In Italia se non hai mai lavorato e pesi sulla collettività, basta che dici che sei un volontario o fai parte di una onlus che diventi subito profeta in Patria!
‘ste tre saranno amiche di quella “simpaticona” della boldrini…
Essendo un esponente pubblico, poteva moderare i termini ed esprimersi diversamente, ma chiedere le dimissioni..forse basterebbe un Mea culpa.. proprio vero, quando non è della tua parrocchia si spara a zero senza dare il diritto di replica! Questa è la loro idea di democrazia?

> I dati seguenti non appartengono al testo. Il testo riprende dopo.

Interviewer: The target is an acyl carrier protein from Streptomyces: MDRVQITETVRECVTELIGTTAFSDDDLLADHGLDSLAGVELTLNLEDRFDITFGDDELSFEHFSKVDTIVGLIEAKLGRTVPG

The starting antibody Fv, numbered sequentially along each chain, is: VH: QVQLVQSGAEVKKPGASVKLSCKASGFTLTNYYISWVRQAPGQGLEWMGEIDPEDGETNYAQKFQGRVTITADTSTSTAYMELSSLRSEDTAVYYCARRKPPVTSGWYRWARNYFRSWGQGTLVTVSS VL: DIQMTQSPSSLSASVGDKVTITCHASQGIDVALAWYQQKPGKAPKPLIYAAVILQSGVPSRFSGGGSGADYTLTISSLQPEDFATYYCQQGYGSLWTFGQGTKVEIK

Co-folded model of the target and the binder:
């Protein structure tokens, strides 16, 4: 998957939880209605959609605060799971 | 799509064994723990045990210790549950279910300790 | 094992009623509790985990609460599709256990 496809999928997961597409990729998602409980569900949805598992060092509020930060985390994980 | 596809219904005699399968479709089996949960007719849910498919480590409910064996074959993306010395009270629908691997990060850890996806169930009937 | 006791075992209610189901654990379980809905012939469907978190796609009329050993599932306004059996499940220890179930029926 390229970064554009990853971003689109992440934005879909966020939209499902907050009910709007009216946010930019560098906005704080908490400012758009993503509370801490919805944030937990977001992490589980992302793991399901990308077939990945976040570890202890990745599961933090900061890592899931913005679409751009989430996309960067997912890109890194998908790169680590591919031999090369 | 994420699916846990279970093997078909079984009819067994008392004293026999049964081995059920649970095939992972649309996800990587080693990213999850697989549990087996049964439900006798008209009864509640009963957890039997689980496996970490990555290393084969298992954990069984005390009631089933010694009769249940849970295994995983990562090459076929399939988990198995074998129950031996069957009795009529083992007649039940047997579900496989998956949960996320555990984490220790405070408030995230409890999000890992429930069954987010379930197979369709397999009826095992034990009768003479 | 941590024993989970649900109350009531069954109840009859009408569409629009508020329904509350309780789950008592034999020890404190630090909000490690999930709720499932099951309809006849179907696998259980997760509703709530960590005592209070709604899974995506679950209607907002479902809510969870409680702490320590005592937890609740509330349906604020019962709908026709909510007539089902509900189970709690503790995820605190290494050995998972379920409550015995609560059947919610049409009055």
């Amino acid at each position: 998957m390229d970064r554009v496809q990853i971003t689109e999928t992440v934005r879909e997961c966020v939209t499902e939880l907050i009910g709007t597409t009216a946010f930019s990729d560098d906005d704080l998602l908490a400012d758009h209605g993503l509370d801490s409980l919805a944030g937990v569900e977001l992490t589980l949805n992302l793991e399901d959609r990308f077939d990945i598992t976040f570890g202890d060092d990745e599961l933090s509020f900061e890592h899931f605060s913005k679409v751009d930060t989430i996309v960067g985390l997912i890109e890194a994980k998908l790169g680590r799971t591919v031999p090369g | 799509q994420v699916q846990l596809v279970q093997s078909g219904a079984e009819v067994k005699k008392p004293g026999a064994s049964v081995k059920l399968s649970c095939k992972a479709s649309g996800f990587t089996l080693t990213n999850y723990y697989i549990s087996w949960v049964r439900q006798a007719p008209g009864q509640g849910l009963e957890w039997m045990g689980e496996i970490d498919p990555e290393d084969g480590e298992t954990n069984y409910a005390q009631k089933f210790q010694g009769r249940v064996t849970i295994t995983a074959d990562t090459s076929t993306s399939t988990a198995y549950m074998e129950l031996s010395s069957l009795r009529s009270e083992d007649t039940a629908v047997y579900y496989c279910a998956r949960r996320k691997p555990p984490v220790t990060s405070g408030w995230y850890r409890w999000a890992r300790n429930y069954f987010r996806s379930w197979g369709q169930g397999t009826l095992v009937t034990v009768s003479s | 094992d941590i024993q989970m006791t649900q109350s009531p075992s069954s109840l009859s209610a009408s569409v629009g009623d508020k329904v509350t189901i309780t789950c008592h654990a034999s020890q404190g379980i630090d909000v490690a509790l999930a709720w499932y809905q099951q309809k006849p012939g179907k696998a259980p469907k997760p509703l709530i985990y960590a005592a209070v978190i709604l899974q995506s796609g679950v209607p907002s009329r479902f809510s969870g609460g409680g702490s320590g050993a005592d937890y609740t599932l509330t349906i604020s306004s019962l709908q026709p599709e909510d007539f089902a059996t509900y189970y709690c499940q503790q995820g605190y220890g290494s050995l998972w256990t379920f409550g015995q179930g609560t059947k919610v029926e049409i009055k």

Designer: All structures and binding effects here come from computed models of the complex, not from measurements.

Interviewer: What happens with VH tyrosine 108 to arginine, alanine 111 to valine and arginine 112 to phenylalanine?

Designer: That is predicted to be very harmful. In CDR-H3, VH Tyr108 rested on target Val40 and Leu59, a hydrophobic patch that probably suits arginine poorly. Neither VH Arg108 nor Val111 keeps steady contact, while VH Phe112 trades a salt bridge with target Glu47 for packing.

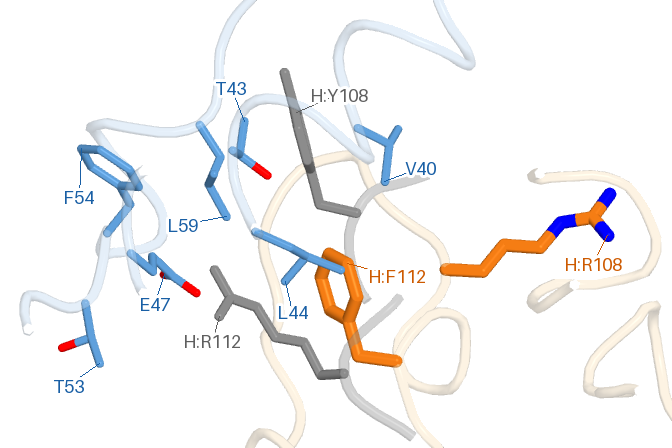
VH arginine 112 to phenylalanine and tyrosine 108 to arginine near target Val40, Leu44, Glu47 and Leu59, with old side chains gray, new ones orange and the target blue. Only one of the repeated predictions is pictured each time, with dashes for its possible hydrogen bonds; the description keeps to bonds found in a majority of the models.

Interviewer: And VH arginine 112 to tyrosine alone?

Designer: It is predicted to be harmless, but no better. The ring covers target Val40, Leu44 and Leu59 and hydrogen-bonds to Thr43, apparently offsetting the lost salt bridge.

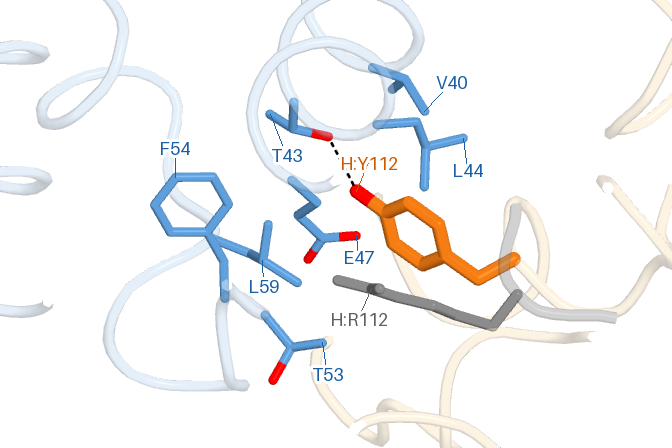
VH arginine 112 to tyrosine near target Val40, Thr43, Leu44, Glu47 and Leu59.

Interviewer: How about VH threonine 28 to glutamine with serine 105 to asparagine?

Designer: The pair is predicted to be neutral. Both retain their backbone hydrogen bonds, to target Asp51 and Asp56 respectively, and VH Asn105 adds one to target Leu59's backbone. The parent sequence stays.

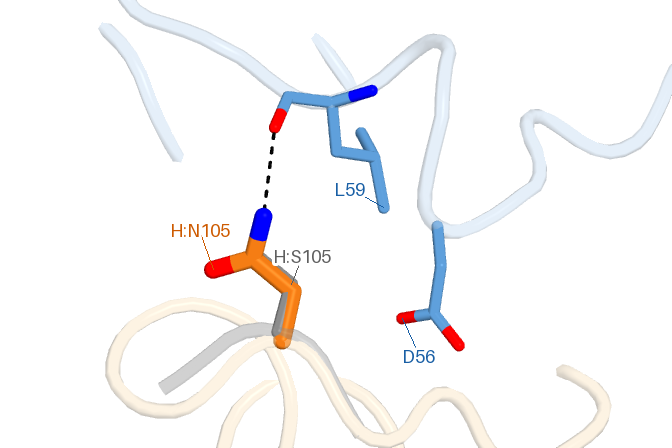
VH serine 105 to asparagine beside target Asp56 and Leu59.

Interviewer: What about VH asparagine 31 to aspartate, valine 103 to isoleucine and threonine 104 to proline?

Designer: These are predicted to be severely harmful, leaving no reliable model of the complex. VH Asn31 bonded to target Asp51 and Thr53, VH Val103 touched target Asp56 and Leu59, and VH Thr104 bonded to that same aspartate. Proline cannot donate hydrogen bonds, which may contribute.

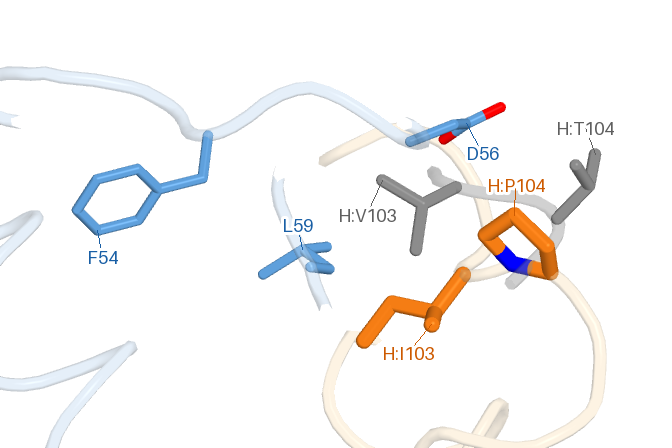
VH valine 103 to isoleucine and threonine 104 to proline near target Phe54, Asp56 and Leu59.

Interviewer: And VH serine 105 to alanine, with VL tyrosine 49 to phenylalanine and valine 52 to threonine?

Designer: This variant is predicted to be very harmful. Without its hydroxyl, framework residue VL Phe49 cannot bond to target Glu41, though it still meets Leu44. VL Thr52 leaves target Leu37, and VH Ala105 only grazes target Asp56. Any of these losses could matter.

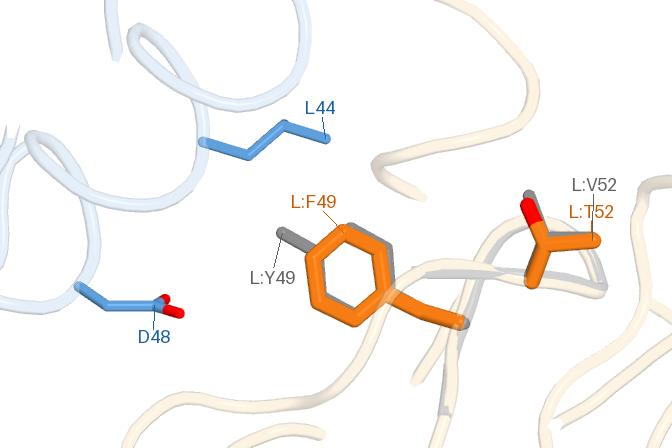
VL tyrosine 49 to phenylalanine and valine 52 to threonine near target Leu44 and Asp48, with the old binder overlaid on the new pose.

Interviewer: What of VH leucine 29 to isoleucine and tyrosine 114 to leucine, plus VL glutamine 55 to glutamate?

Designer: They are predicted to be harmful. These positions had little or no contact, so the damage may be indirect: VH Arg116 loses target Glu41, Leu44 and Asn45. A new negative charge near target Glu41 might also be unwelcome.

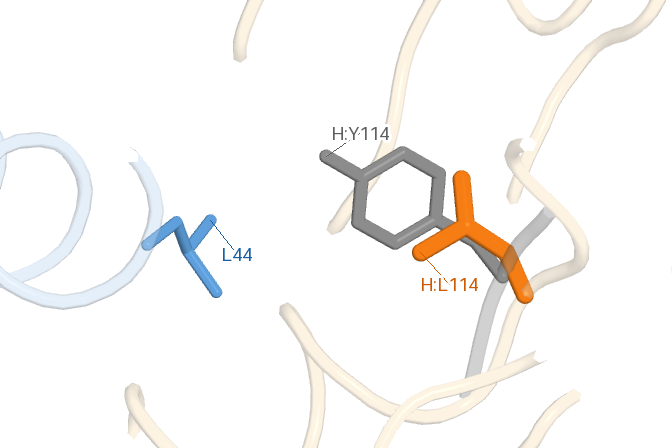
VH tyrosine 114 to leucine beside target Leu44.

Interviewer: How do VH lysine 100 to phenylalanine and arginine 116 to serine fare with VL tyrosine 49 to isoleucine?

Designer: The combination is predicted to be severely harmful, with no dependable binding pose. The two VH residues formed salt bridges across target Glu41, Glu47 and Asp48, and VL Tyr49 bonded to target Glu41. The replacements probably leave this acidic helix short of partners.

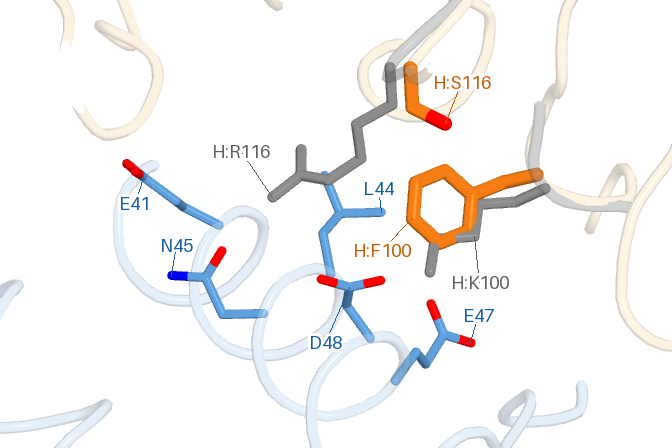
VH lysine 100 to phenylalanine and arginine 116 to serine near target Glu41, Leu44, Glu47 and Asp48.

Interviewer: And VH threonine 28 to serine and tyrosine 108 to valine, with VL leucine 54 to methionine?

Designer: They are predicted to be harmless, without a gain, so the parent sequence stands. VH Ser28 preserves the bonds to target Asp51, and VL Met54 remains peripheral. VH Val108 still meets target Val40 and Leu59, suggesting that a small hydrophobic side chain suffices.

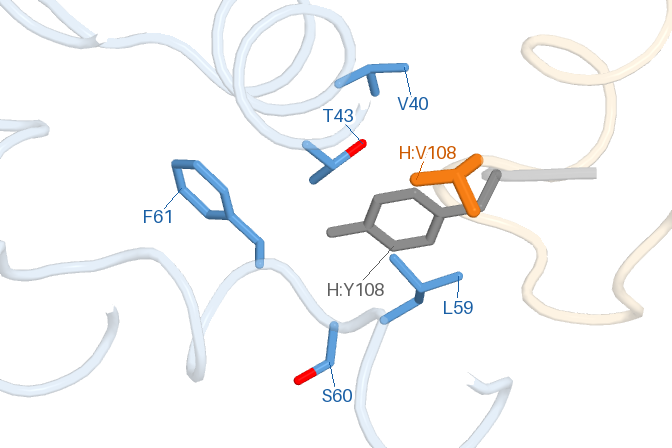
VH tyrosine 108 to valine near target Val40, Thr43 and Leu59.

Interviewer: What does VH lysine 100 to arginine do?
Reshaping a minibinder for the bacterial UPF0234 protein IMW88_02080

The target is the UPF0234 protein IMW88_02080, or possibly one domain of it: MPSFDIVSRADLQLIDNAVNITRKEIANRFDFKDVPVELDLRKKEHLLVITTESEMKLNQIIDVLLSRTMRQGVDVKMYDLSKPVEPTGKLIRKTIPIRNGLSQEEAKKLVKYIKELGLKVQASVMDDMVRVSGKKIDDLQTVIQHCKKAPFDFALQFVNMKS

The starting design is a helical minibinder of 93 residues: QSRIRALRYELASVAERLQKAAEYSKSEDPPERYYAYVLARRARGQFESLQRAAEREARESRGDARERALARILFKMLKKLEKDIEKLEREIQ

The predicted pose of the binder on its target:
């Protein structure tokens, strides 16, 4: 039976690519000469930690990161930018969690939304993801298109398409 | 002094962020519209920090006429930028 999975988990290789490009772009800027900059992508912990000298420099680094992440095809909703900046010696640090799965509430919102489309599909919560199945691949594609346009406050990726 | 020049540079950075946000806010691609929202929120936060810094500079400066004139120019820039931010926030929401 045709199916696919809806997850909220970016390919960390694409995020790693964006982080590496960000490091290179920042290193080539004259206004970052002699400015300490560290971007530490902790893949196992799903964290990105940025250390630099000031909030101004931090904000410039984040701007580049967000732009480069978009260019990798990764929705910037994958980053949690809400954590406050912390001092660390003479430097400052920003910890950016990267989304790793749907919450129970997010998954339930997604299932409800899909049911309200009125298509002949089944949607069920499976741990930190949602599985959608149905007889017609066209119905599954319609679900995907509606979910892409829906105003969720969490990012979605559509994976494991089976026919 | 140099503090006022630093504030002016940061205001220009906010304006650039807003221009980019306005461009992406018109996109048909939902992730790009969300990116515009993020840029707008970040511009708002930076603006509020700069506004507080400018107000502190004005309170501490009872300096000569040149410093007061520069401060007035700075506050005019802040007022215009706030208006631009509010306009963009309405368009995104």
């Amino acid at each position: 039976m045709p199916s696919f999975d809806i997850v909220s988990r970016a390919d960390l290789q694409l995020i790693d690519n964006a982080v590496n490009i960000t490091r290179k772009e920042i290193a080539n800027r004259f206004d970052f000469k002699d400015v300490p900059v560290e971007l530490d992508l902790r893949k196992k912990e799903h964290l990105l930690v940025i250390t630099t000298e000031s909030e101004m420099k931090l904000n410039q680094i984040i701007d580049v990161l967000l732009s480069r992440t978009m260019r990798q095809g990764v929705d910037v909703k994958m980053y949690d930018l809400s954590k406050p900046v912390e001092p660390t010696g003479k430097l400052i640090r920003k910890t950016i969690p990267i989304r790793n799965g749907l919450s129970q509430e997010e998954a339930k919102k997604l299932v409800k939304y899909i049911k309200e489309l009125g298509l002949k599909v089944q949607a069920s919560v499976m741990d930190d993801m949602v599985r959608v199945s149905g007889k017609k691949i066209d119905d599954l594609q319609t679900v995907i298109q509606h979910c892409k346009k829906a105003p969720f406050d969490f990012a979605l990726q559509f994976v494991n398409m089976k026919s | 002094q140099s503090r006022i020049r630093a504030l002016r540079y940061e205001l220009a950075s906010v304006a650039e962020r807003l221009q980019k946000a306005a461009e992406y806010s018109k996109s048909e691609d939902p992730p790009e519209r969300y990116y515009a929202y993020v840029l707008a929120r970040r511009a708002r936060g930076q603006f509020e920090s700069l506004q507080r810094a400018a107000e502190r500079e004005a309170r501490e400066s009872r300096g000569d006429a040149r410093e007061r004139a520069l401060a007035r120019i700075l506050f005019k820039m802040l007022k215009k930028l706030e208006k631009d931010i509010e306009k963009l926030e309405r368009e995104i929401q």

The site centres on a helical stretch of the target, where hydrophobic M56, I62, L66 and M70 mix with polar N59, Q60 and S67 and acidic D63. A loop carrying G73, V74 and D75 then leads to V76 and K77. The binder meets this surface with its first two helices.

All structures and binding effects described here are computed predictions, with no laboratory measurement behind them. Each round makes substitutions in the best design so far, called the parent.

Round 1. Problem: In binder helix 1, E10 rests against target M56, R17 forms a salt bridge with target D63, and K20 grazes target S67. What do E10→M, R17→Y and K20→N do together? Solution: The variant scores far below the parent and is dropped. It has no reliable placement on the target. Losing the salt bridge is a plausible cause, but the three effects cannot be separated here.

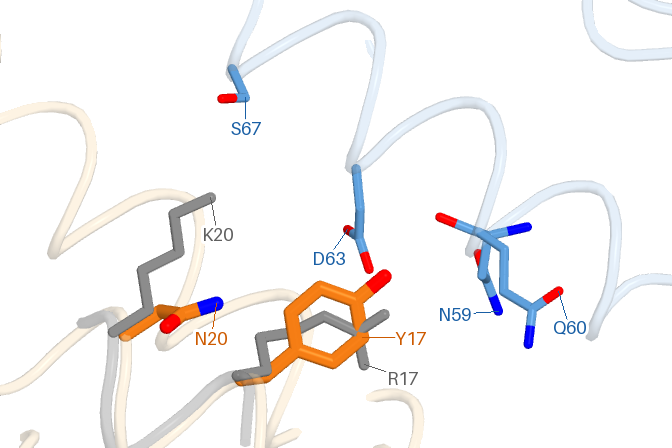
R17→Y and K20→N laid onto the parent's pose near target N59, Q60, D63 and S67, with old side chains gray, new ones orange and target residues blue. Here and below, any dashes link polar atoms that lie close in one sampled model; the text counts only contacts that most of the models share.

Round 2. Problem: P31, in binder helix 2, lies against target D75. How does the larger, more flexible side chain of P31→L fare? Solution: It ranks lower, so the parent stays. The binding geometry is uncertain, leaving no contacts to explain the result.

Ma siamo seri, stiamo parlando di un partito che a Civitanova è in via d’estinzione. Si sa che gli iscritti non sono più di 80, lontani dall’imbarcata di tessere (tra cinesi e pachistani) dell’ultimo congresso. Non male per un partito che amministra la città! Non è noto se si faccia vita di partito, le iniziative pubbliche mancano, della festa estiva nemmeno la traccia. La linea la detta chi è in giunta e qualche seguace, nella fattispecie le “pie donne”, la segue. Il leader reclama sui social, sotto nick, il rinnovamento ma riferendosi a Marcolini e non a se medesimo, che frequenta il palazzo da oltre 40 anni. Nei mesi scorsi l’assessore Cecchetti scrisse sui social frasi obbrobriose, che richiamavano pratiche naziste, quando auspicava che si facessero “tappetini” dei ragazzi dei Leoni Neri. In quella occasione le “pie donne” in questione si limitarono a prendere le distanze, ma non chiesero per ragioni politiche le dimissioni dell’assessore. Ora le reclamano per Gori, che ha scritto ne più ne meno quello che pensa la maggioranza degli italiani. Uno Stato serio non paga riscatti per propri cittadini rapiti all’estero, sapendo che quel denaro serve ad alimentare il terrorismo. Tanto più che nel territorio nazionale è fatto divieto, con il blocco dei beni, di pagare riscatti per persone rapite. Non dimentichino le consigliere che lo stato italiano non concesse contropartite ai terroristi delle Brigate Rosse, che poi assassinarono un grande statista: Aldo Moro.